Run on a target directory, on all feature clouds which match the string nonPlanes<pfhrgb_sift.

roslaunch object_query object_query.launch query:=/home/michal/Downloads/pcddata/processed/query/queryobjects/0,01/top_couch_jacket2/features/rgb_0003_label_top_couch_jacket2<pfhrgb_sift_2015-05-26_15-12-21.pcd target:=/media/michal/Pauli/masterdata/processed/annotated/rares n_max_points:=200 match:=nonPlanes<pfhrgb_sift cluster_tolerance:=0.2 K:=5 results_out:=/home/michal/Downloads/pcddata/processed/query/rares

Data Processing

Feature Data

Having computed various types of features using different interest point selection methods, one can use featureprocess.py to aggregate the data into a usable form. The following command creates files in . which contain the data from all the files in . which have the extension .txt, grouped by which feature was used.

python scripts/features/featureprocess.py -af . `find . -regex .*.txt | xargs echo`

This command is similar to the above, but instead groups by interest point selection method

python scripts/features/featureprocess.py -ai . `find . -regex .*.txt | xargs echo`

Finally, this command can be used to create files which contain only information about the timings for interest point selection.

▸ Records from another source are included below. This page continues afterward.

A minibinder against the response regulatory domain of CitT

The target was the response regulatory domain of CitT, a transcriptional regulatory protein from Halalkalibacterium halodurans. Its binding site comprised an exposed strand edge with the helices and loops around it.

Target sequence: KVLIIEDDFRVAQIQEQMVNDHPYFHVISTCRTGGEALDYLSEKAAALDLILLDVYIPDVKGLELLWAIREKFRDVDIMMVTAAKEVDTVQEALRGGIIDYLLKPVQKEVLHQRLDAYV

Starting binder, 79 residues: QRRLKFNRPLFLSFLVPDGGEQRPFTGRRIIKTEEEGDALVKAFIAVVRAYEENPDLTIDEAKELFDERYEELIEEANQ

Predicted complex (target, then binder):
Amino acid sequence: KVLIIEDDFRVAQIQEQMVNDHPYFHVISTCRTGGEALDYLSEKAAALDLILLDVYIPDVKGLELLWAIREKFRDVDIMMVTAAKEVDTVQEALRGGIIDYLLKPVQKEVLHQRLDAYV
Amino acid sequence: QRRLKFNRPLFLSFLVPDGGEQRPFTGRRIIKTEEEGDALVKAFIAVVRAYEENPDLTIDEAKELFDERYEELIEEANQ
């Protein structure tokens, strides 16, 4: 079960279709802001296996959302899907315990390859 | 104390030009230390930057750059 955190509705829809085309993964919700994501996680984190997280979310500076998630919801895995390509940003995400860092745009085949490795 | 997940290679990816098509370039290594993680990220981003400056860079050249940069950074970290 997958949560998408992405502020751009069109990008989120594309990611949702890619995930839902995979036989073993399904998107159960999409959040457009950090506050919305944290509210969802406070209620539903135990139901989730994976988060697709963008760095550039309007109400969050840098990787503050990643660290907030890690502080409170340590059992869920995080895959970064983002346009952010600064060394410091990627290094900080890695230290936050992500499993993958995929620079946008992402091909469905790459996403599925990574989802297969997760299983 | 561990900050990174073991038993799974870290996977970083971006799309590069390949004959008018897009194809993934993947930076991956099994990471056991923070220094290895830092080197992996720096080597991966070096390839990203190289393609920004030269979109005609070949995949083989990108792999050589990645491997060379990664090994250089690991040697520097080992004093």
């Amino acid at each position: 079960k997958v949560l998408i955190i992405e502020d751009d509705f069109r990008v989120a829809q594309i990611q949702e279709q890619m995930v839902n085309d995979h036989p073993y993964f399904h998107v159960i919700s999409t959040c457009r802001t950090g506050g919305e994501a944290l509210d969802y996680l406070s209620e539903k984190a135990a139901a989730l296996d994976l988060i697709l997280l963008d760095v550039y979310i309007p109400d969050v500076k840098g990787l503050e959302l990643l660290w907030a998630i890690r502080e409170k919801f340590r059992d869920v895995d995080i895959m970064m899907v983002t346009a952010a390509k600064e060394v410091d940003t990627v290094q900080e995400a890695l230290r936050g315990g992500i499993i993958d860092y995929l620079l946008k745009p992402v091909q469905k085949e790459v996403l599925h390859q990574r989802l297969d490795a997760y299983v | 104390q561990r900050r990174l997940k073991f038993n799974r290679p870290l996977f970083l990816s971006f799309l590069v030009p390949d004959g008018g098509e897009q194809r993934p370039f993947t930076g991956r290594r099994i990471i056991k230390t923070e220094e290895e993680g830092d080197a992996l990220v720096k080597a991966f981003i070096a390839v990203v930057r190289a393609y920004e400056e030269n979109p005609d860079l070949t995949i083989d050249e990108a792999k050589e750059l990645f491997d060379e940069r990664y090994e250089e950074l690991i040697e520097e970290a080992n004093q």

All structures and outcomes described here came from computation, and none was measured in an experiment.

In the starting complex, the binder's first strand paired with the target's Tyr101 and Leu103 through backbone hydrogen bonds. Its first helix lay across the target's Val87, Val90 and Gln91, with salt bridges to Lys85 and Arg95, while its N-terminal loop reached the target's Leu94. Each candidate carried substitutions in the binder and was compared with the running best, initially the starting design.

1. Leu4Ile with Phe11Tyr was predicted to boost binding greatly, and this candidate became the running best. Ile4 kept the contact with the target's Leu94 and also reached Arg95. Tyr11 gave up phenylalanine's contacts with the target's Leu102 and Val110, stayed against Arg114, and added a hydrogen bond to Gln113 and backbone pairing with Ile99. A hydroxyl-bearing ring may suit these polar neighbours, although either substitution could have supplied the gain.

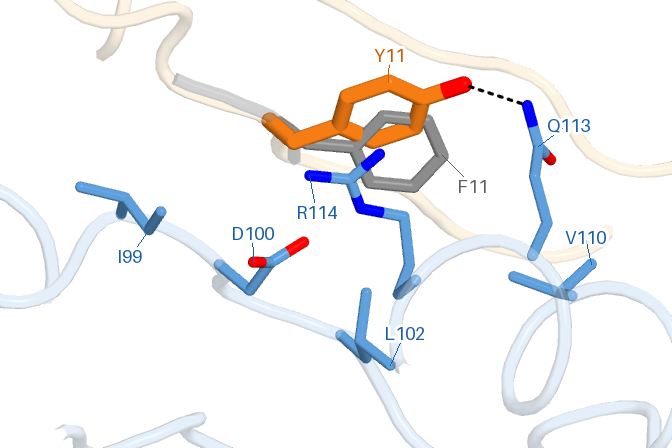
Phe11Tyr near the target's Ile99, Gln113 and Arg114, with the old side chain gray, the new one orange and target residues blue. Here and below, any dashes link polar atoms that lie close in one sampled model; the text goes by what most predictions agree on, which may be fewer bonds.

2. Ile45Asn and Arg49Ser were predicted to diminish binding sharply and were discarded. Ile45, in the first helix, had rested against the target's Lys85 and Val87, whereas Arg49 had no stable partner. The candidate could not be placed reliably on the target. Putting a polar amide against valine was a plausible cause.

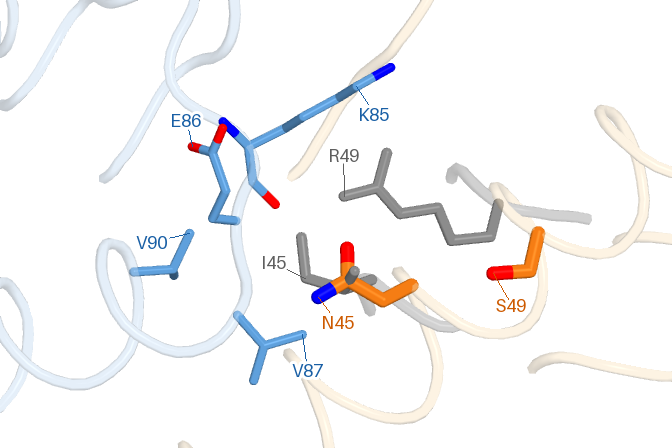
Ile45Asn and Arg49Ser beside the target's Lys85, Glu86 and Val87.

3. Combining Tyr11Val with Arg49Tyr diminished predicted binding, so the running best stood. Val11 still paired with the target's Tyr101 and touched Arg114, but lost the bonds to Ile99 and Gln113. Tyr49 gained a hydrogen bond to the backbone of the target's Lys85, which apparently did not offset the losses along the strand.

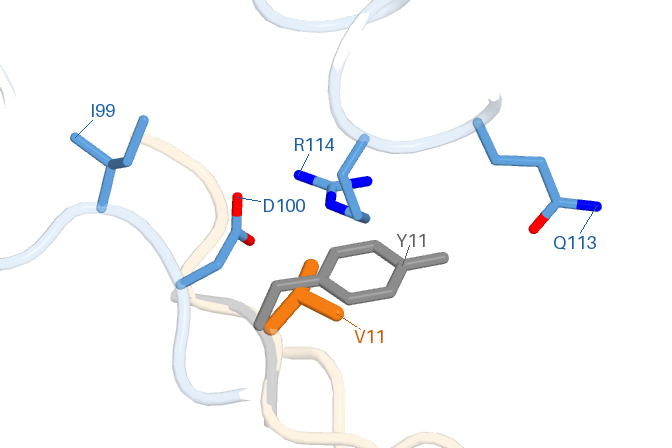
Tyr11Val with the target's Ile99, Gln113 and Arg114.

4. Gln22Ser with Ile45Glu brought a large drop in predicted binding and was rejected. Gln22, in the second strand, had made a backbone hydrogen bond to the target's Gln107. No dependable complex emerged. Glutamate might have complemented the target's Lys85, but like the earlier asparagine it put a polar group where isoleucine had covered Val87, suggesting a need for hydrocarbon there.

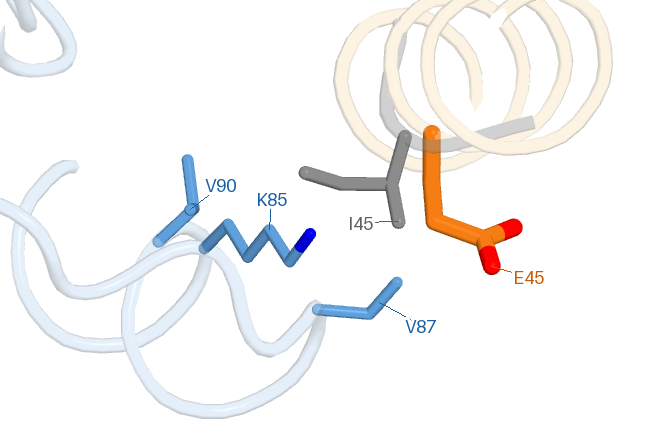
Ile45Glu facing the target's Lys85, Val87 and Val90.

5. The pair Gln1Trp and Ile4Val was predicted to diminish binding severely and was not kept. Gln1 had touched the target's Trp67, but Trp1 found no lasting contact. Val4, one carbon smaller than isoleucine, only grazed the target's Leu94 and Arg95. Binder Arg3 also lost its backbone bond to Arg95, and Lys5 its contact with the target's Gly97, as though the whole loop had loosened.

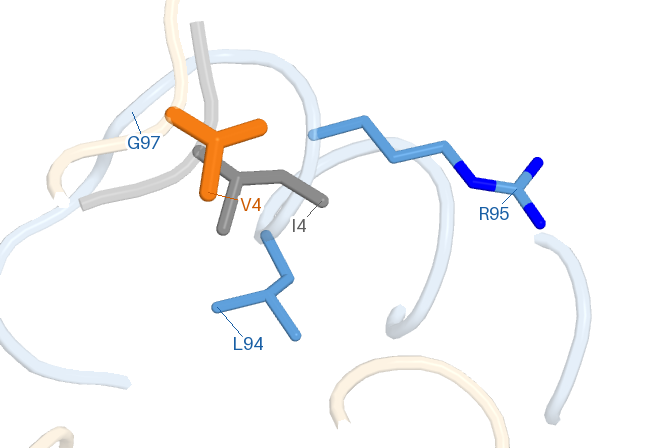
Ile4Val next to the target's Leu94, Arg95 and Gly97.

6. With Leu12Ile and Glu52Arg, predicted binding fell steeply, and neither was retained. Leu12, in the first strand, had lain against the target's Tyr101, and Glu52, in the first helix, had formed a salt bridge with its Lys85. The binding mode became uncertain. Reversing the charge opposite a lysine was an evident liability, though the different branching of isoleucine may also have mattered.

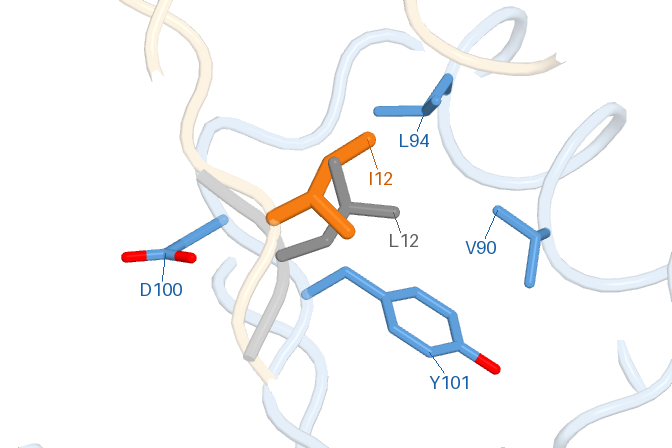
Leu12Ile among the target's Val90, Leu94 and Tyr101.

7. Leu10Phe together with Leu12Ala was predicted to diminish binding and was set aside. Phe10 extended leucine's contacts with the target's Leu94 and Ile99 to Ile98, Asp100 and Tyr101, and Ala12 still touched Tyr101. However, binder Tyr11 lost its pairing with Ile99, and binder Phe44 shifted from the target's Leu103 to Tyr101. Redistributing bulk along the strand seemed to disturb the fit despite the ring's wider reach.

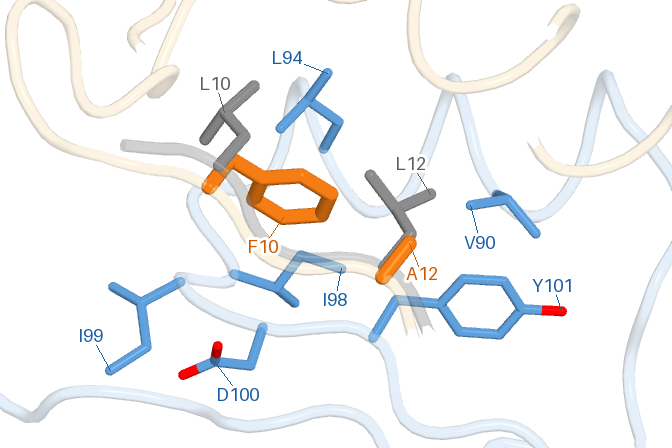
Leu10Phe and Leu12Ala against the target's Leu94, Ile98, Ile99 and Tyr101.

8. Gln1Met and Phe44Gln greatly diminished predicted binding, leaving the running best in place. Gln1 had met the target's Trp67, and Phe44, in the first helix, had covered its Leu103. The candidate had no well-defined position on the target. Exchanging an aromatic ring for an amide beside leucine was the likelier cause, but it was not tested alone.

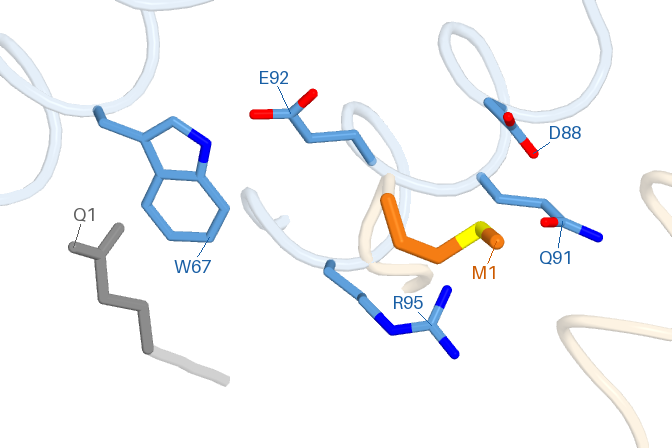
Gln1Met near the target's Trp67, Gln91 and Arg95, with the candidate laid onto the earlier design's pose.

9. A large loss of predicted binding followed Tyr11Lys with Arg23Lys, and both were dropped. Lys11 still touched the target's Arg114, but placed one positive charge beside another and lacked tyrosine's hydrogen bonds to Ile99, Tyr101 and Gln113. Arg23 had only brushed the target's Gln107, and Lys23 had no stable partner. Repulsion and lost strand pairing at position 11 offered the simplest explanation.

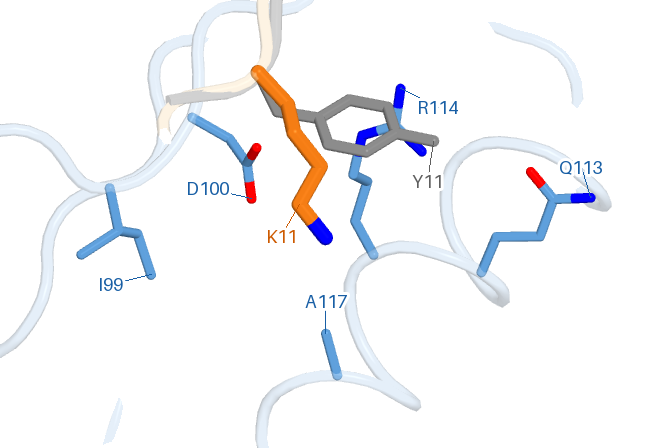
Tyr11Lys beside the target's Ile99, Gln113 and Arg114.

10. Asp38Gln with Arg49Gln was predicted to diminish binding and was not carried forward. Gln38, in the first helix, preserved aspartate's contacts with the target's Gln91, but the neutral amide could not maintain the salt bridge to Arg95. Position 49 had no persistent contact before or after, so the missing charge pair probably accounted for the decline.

python scripts/features/featureprocess.py -al . `find . -regex .*.txt | xargs echo`

Query Data

For a single directory containing query results, with directories for different object types, can use the following to output results to the current directory. Data is aggregated according to the feature type used.

python3 scripts/query/process_results.py -m . `find . -regex .*[0-9].txt`

The switch -mi will aggregate according to the interest point type used. -m[i]k will also produce results, but will skip SHOT, PFH, FPFH, SIFT and SUSAN data.